Und damit ist klar, dass die Digitalisierung auch im Vorsorgegeschäft ein «Gamechanger» wird. In digitalen Ökosystemen werden sich künftig Kunden in einem Netzwerk von Dienstleistern bewegen, die ihre spezifischen Kompetenzen miteinander verknüpfen und so gemeinsam das Kundenerlebnis revolutionieren. Endkunden wie auch Entscheidungsträger im B2B-Geschäft orientieren sich zudem mehr und mehr an unabhängigen Stimmen anderer Kunden in der Community.

Persönliches Finanzcockpit

Aber aufgepasst: Vielleicht versteckt sich hinter dem einen oder anderen Kundenprofil ein gewiefter Digital-Marketing-Manager eines grossen Versicherers. Nichtsdestotrotz, erfolgreich wird sein, wer sich in diesen Netzwerken positionieren und integrieren kann – und damit einen Mehrwert schafft.

Firmeneigene Stiftungen stehen nicht im Wettbewerb, (teil)autonome Sammelstiftungen schon. Letztere sind Teil des Ökosystems rund um die Vorsorge für ein finanziell abgesichertes Alter. Digitalisierte Pensionskassen werden Daten und Schnittstellen entwickeln, die sich beispielsweise in Plattformen integrieren lassen, die jederzeit Zugang zur persönlichen Vermögens- und Vorsorgesituation über eine Art «persönliches Finanzcockpit» bieten.

Change-Agents einbinden

Digitalisierungsprojekte sind ressourcenintensiv. Sie verschlingen Kosten für externe Beratung und verursachen interne Aufwände. Nur grosse Pensionskassen können sich solche umfassenden Vorhaben leisten, um später vom Effizienzgewinn und von tieferen Ausgaben zu profitieren. Kleinere Kassen werden auf standardisierte Plattformlösungen ausweichen müssen, um wettbewerbsfähig zu bleiben.
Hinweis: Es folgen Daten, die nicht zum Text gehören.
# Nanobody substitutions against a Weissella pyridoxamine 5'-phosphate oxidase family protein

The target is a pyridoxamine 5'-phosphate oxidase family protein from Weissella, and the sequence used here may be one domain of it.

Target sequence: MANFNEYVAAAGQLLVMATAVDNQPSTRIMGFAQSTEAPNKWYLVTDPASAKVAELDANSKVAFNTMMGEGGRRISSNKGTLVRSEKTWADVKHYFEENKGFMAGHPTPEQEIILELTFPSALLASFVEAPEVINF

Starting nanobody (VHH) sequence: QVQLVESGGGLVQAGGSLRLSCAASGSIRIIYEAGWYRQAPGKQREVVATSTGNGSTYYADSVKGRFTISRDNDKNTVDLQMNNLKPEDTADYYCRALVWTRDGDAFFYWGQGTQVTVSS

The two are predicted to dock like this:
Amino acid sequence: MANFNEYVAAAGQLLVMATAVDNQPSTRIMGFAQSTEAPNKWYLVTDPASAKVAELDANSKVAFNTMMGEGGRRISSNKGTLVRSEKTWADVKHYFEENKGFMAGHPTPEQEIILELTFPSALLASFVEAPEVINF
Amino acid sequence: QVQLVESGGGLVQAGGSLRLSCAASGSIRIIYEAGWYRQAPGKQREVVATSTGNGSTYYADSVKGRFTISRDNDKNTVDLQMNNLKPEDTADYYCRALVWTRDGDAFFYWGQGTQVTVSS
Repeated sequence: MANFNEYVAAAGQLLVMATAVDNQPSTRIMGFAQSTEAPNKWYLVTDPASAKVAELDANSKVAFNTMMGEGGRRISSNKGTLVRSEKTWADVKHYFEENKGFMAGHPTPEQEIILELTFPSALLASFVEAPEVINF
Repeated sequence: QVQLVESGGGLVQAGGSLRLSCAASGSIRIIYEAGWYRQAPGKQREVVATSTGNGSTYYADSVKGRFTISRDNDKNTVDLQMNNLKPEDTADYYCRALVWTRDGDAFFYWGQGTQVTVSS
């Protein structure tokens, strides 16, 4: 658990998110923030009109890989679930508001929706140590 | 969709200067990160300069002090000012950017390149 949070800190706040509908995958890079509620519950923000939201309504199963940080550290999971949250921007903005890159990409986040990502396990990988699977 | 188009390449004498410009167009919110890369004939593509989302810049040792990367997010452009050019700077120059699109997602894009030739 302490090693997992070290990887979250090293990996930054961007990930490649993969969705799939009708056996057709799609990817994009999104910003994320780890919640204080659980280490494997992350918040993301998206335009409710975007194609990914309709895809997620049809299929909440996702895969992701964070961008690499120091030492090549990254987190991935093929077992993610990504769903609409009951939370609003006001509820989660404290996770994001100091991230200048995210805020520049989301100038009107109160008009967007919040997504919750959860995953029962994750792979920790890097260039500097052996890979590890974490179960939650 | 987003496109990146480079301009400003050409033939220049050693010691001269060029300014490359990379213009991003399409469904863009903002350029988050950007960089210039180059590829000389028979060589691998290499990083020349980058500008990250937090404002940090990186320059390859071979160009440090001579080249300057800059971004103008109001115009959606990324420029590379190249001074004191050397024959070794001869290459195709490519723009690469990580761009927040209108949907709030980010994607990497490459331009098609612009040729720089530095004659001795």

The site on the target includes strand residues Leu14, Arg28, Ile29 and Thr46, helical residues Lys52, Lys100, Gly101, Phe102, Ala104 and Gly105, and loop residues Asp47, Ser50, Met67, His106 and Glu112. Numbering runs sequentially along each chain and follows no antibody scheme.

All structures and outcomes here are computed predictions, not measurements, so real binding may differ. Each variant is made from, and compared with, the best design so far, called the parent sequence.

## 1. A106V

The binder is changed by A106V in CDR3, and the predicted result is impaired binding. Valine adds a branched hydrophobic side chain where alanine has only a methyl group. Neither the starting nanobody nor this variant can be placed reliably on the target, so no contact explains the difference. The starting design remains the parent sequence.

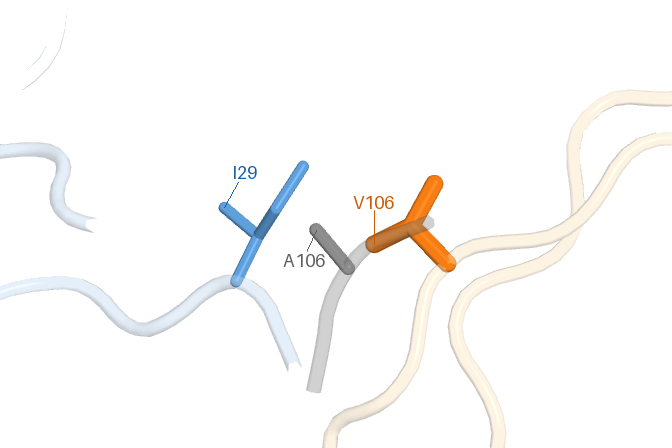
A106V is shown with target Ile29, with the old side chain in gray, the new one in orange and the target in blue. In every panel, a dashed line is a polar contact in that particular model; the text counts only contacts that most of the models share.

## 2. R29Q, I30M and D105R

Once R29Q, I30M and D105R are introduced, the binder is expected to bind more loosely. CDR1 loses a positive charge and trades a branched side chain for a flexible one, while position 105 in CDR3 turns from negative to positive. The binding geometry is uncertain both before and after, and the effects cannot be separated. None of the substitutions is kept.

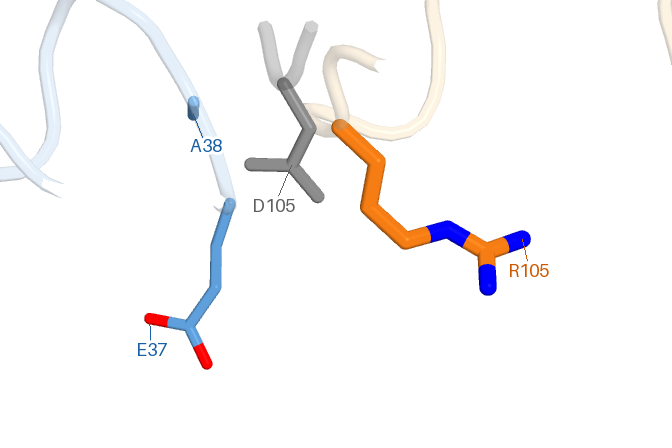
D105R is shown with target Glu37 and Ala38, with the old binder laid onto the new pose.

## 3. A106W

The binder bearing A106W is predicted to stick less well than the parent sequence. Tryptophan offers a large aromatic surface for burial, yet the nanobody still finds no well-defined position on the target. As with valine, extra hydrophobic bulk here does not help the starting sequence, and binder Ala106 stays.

Digitalisierungsprojekte verändern die internen Prozesse eines Unternehmens und die Zusammenarbeit mit den Stakeholdern allgemein grundlegend. Führungskräfte müssen die Gefühle und Bedürfnisse ihrer Mitarbeitenden kennen und erkennen, wen sie aktiv als «Change-Agent» einbinden können. Es reicht nicht, Mitarbeitende regelmässig über den Projektstatus zu informieren. Sie über alle Stufen in das Projekt einzubinden, ist eine Voraussetzung für nachhaltigen Projekterfolg.